In acute coronary syndrome (ACS) related cardiogenic shock (CS) urgent coronary angiography is essential. The aim was to investigate the association of angiographic results with 90-day mortality in CS patients.
This CardShock (NCT0137486) substudy included 158 patients with ACS aetiology and data on coronary angiography. Survival analysis was conducted with Kaplan-Meier curves and Cox regression analysis.
Median age was 67±11 years and 121 (77%) were men. During the 90-day follow-up 66 (42%) patients died. Patients with one-vessel disease (n=49) had lower mortality than patients with two- (n=59) or three-vessel (n=50) disease (25% vs. 48% vs. 52%, p=0.011, Figure A).

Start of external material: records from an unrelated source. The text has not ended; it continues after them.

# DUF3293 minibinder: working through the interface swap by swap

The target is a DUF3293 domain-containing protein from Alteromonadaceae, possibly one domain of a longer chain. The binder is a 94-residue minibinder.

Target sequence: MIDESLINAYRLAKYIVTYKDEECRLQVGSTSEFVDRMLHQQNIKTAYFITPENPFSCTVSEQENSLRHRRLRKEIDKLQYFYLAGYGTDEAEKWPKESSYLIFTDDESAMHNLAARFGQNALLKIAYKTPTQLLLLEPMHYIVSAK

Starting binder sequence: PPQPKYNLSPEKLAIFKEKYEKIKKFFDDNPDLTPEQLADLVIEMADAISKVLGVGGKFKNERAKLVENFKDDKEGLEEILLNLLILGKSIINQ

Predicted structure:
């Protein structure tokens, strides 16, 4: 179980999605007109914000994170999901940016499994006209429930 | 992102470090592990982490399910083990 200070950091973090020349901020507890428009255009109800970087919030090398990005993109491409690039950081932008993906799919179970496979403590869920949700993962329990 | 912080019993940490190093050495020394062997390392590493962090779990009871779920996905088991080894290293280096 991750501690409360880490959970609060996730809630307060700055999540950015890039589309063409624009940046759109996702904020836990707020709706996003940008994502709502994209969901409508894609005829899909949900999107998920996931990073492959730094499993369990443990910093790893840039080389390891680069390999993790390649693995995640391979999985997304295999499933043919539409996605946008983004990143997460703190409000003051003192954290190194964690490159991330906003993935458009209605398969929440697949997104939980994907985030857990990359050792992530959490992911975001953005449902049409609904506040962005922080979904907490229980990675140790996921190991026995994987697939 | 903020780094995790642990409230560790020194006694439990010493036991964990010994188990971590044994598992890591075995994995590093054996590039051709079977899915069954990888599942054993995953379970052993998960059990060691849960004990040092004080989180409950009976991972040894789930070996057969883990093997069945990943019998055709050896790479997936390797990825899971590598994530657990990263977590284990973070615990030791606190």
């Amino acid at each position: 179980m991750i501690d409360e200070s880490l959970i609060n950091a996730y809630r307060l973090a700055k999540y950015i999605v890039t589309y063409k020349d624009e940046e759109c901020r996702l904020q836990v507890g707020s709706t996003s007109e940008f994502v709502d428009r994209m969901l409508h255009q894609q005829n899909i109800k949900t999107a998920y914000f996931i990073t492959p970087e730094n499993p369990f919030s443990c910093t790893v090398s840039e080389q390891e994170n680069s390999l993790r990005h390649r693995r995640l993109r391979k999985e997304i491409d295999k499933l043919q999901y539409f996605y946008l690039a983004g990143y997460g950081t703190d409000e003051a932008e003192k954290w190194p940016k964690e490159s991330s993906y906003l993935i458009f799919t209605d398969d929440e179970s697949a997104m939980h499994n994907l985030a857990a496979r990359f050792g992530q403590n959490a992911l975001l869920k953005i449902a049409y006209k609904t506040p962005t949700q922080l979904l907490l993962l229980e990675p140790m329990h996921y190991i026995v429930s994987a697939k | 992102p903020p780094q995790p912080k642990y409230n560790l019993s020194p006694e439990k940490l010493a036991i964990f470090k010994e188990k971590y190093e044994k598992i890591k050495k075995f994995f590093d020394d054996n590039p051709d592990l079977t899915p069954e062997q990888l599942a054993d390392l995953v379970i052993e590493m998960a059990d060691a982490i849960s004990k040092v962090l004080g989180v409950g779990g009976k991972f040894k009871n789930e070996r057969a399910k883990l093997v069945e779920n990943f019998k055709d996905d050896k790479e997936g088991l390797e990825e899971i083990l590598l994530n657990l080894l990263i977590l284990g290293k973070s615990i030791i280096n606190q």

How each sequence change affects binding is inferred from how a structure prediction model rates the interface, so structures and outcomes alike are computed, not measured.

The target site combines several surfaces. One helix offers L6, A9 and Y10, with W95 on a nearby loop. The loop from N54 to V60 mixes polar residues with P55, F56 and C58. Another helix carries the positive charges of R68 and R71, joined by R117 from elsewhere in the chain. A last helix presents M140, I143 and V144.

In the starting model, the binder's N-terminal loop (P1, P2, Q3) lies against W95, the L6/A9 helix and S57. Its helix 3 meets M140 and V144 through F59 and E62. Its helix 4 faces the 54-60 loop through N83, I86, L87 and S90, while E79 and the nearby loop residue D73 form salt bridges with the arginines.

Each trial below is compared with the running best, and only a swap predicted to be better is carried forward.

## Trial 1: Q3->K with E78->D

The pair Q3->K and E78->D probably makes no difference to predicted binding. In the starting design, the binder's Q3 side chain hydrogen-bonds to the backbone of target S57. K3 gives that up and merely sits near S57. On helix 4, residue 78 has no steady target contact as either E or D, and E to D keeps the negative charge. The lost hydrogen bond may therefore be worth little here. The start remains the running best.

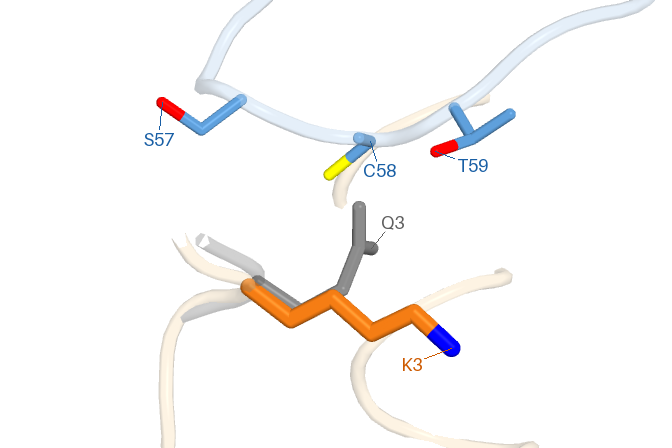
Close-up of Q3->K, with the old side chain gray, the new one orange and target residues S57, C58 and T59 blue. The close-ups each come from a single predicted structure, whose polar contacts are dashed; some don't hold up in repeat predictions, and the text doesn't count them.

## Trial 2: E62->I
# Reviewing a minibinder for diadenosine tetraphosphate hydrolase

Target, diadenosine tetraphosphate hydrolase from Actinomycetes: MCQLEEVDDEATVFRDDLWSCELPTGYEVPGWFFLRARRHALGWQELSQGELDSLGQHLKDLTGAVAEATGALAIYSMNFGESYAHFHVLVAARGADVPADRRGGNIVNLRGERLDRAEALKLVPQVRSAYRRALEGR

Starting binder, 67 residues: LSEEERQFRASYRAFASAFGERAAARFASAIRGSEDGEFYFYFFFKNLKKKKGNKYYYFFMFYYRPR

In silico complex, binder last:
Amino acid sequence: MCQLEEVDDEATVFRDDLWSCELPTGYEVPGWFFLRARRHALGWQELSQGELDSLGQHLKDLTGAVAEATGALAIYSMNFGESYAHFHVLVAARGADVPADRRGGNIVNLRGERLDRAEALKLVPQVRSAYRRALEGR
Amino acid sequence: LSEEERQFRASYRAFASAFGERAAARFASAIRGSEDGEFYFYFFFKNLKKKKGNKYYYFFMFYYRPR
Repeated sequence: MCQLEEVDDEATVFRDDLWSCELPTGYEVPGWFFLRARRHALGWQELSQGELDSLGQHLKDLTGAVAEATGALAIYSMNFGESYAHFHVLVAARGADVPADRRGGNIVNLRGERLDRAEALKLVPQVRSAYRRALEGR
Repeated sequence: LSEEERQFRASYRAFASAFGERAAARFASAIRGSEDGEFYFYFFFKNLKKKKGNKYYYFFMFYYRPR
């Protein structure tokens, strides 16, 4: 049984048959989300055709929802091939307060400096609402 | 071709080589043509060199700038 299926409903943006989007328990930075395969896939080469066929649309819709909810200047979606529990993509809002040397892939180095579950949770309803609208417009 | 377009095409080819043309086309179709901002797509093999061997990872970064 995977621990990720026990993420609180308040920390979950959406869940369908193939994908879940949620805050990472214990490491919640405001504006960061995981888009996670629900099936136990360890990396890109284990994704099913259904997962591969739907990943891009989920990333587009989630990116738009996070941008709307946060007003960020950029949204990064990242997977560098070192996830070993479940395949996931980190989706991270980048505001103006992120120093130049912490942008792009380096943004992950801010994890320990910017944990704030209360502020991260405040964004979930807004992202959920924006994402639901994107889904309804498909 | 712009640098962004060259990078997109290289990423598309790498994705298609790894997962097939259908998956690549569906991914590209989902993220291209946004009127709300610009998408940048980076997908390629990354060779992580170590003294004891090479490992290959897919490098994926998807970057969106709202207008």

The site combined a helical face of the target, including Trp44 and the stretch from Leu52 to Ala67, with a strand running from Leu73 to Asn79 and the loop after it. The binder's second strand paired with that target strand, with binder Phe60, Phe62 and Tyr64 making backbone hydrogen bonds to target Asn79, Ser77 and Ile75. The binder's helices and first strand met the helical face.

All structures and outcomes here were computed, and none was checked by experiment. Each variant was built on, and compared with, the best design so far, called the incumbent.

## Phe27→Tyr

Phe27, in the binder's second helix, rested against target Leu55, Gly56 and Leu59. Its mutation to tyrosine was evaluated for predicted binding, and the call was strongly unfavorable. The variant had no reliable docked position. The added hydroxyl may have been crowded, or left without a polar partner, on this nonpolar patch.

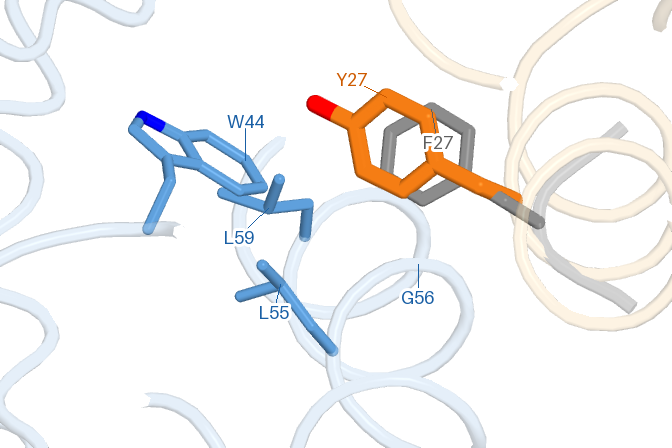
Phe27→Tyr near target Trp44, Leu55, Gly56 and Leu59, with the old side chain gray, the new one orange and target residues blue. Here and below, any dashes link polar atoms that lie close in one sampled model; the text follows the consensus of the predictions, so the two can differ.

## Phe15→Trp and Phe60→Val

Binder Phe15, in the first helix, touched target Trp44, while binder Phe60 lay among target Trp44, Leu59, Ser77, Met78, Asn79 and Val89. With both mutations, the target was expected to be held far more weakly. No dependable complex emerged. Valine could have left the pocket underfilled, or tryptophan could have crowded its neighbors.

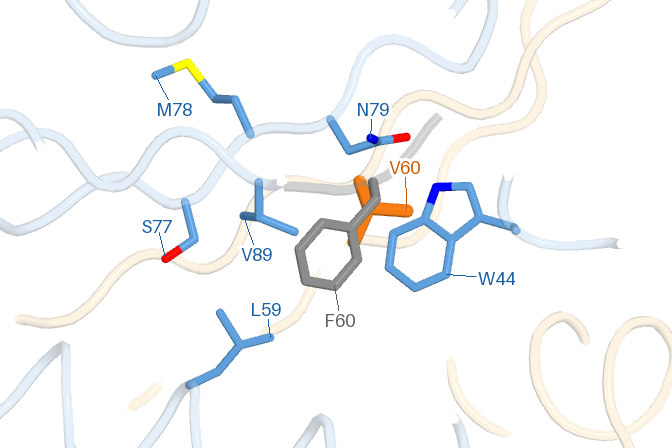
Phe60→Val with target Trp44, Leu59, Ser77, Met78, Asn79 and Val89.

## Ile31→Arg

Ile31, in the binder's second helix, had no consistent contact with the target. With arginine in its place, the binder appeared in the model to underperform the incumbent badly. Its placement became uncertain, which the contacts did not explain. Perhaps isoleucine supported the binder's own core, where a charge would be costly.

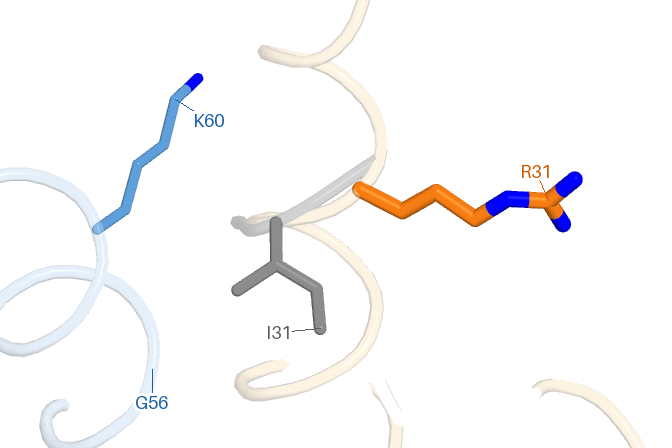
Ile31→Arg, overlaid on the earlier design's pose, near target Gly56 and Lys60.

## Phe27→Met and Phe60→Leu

Successful revascularization (post-procedural TIMI grade 3 flow) was achieved more often in survivors than non-survivors (81% vs. 60%, p=0.019, Figure B). Median symptom-to-balloon time was similar between survivors and non-survivors (335 [210-641] min vs. 340 [190-660] min, p=0.70). In multivariable mortality analysis, the CardShock risk score (HR 1.76, CI 1.45-2.13), multivessel disease (HR 2.24, CI 1.13-4.44) and post-procedural TIMI < 3 (HR 1.85, CI 1.08-3.16) were associated with 90-day mortality.
Multivessel disease is associated with worse survival in ACS-related CS. Successful revascularization of the IRA had a positive effect on outcome despite delay from symptom onset.